The state wants to ensure its guidance is robust and fully meets the needs of all school districts, said Mike Yaple, spokesman for the state Department of Education.

“We’ve spent an extraordinary amount of time listening to the feedback, concerns and challenges of stakeholders across the board,” Yaple said. “This has included superintendents, principals, teachers, buildings and grounds supervisors, school board members, parents, school support staff, school nurses and psychologists, and health officials.”

The Education Department also surveyed parents on their feelings about sending students back to school in masks and their confidence in virtual learning, among other issues.

Beginning the school year with reduced capacity in buildings and split schedules for students remains an option, Repollet said. However, he understands that would be a concern for many parents, he added.

On Friday, the state issued long-awaited guidance for summer school programs, which involve significantly fewer students.

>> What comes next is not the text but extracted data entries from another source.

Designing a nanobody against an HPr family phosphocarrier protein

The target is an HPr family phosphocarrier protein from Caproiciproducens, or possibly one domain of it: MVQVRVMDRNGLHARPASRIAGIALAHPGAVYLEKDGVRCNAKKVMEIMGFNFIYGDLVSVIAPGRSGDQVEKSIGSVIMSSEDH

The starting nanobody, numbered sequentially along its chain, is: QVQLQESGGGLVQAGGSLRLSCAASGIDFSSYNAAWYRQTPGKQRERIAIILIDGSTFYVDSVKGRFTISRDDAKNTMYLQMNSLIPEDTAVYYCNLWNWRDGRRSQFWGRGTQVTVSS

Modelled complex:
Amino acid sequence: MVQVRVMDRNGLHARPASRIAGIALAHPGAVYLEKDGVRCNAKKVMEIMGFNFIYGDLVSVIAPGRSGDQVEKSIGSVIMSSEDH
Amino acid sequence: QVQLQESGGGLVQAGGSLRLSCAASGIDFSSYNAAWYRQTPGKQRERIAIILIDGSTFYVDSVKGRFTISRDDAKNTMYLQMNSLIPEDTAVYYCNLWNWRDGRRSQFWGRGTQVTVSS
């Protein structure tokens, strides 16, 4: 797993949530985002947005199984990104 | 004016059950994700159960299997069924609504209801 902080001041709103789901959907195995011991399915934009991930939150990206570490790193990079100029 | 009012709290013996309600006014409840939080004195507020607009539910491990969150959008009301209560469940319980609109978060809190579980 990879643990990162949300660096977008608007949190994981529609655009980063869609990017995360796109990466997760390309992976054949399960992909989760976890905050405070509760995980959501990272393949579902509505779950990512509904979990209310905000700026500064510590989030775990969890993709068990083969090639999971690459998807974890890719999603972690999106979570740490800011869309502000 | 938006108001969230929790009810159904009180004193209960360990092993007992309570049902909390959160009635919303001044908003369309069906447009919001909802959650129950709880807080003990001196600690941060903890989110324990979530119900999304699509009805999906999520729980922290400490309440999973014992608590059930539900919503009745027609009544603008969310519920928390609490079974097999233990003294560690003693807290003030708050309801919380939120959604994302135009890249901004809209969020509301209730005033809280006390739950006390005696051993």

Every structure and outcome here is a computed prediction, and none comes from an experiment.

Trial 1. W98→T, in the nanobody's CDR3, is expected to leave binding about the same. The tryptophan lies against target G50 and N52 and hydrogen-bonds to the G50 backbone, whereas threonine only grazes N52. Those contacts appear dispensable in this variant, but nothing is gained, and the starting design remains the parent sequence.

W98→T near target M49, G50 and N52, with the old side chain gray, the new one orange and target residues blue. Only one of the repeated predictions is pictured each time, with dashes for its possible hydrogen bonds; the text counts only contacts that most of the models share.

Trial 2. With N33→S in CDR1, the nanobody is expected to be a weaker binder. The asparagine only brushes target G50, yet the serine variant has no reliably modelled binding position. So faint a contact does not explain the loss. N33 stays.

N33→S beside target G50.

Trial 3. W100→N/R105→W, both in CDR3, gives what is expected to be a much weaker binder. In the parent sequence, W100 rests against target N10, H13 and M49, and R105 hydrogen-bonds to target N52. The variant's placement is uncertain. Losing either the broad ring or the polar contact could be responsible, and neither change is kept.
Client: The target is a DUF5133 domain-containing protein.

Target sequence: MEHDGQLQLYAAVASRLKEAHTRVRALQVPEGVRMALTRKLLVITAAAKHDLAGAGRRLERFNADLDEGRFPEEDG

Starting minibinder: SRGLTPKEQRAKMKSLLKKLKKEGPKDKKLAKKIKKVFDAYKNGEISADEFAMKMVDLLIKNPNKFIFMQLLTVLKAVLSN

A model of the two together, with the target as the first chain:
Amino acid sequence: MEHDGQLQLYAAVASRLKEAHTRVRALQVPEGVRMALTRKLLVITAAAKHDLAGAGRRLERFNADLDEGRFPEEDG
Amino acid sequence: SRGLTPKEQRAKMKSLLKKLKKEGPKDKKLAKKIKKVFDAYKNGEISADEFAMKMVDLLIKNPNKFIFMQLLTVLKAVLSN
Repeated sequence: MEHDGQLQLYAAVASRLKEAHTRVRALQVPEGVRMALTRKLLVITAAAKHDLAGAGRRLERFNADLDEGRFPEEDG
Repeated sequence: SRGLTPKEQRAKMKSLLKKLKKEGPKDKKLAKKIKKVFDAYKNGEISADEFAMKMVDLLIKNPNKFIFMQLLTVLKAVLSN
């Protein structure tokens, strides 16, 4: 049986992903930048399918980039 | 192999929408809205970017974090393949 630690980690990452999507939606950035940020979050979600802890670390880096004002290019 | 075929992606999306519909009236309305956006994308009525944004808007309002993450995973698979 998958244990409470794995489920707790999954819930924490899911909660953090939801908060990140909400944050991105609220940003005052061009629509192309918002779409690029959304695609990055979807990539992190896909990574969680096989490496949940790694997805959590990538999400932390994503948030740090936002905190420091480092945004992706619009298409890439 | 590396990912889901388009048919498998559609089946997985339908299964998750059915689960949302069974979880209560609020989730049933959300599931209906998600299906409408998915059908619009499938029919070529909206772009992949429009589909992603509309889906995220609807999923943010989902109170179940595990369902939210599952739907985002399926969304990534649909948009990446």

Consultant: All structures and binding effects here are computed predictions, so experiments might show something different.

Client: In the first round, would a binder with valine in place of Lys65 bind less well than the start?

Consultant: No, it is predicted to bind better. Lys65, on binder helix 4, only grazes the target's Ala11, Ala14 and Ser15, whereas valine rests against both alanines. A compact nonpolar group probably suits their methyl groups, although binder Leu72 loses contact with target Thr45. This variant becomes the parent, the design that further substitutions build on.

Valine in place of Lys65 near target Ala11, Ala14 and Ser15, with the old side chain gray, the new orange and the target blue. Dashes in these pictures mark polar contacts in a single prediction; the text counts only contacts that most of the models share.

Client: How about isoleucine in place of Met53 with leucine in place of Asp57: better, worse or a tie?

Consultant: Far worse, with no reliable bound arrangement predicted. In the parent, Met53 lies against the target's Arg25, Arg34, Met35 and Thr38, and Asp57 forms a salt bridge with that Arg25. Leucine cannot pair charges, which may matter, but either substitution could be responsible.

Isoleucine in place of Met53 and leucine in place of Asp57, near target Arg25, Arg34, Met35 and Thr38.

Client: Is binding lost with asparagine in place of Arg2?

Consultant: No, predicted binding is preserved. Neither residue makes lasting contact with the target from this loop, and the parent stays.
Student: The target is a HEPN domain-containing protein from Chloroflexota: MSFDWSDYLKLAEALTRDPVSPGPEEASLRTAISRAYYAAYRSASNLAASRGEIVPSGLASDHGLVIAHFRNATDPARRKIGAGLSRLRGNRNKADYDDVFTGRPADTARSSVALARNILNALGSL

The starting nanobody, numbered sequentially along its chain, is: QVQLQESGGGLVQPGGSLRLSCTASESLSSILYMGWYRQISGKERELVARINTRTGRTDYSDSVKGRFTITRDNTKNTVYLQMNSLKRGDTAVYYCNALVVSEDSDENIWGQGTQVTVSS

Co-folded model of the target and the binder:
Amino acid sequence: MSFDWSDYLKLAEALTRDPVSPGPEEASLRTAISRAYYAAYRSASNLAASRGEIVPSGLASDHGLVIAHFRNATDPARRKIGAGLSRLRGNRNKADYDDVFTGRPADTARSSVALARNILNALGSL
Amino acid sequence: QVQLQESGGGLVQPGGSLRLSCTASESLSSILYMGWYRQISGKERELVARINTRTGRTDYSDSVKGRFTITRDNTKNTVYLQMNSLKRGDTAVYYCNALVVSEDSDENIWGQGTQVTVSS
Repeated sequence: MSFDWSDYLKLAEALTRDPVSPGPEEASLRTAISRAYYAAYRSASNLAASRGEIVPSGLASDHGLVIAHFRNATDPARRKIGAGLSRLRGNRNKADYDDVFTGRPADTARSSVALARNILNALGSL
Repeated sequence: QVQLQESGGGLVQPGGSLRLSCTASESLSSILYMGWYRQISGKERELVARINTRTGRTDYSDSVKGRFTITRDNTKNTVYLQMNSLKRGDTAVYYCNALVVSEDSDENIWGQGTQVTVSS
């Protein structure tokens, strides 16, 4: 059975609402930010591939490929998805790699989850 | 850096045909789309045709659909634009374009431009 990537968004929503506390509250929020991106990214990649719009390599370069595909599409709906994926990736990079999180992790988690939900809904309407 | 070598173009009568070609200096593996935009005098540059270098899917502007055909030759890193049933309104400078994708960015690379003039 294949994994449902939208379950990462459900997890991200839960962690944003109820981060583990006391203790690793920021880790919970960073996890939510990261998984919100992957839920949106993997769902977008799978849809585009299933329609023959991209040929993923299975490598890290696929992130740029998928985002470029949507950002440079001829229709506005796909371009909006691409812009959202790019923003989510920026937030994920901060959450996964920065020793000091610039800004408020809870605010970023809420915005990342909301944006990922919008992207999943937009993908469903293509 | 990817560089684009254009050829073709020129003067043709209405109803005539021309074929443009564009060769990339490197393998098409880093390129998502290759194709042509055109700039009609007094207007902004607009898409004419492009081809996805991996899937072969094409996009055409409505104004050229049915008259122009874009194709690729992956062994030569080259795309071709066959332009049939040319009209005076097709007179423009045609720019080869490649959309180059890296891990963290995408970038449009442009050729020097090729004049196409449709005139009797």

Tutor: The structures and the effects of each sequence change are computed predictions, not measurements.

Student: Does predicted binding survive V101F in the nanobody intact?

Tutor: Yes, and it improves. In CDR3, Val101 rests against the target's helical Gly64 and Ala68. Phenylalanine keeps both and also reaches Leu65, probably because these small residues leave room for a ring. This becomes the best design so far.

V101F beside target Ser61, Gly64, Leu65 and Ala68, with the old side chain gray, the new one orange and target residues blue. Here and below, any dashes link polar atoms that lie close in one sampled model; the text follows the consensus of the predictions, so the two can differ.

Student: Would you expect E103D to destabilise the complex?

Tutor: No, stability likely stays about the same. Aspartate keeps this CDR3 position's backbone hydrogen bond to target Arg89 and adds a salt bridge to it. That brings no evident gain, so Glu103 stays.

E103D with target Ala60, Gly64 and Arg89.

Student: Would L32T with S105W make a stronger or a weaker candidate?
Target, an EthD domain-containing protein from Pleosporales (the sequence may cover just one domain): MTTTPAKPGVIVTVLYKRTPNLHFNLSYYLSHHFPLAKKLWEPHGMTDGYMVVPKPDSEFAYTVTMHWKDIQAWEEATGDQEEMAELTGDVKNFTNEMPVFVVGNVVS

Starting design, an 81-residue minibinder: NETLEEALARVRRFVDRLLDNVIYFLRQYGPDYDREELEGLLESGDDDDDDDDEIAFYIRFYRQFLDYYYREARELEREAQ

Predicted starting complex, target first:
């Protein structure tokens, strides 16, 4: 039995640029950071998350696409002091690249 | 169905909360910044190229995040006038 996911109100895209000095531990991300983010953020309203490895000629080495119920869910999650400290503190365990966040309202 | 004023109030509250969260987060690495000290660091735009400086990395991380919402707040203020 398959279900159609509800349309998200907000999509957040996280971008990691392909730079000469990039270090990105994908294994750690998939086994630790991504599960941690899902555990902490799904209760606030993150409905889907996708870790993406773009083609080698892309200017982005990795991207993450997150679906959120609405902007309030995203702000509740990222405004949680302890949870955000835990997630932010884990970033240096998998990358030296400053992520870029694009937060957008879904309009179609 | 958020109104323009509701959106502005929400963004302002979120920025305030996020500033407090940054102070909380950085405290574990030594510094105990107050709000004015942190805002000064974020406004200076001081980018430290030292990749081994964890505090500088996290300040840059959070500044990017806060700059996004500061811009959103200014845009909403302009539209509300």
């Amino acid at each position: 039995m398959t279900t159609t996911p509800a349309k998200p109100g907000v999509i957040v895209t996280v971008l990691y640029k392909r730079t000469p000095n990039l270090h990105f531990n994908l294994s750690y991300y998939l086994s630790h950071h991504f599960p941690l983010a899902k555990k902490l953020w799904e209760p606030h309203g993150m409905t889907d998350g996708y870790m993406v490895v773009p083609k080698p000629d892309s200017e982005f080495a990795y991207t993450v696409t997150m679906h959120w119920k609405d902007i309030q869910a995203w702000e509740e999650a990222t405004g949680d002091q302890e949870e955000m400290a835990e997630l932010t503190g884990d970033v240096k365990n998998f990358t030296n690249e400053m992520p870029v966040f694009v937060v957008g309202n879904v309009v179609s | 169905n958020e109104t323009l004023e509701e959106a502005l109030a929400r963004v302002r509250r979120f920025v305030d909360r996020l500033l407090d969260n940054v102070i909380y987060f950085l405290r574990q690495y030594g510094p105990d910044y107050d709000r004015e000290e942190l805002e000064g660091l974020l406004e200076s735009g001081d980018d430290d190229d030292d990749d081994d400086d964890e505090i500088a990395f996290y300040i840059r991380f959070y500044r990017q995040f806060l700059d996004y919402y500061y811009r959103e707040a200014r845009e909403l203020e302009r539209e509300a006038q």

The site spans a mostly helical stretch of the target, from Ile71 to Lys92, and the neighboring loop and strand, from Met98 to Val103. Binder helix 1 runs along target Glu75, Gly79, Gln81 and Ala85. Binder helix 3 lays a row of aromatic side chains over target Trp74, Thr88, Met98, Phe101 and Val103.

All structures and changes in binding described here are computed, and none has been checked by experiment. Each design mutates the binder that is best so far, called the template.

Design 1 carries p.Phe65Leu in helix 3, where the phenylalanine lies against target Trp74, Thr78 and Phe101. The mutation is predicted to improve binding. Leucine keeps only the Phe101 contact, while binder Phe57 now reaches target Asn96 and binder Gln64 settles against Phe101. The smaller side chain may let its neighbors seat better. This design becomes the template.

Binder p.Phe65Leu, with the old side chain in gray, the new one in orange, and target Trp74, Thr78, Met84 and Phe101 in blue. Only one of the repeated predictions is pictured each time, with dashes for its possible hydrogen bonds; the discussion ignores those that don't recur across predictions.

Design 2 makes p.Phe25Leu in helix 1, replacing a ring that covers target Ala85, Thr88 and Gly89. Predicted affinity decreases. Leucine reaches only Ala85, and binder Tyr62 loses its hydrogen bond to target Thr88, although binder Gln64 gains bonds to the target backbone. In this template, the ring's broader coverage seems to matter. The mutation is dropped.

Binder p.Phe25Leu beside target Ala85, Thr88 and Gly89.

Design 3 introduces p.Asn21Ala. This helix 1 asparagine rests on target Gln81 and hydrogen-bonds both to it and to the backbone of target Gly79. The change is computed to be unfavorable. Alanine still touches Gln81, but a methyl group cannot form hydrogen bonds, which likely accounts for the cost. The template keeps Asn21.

Schools can continue with virtual programs or begin in-person instruction beginning July 6. The major safety precautions are the same as summer camps: check temperatures, require masks, social distance when possible and stagger arrival and dismissal times.

Some superintendents said the state waited too long to provide summer school guidance and their schools won’t be able to reopen.

They’re hoping the same thing doesn’t happen this fall.

David Aderhold, superintendent of the West Windsor-Plainsboro School District, has compiled a list of key questions schools need answered. It started with 91 questions and has since ballooned to 284.

“Without clear guidance on how to prepare for the fall semester, the public health will be compromised,” Aderhold wrote recently. “The planning for September happens now. We cannot wait.”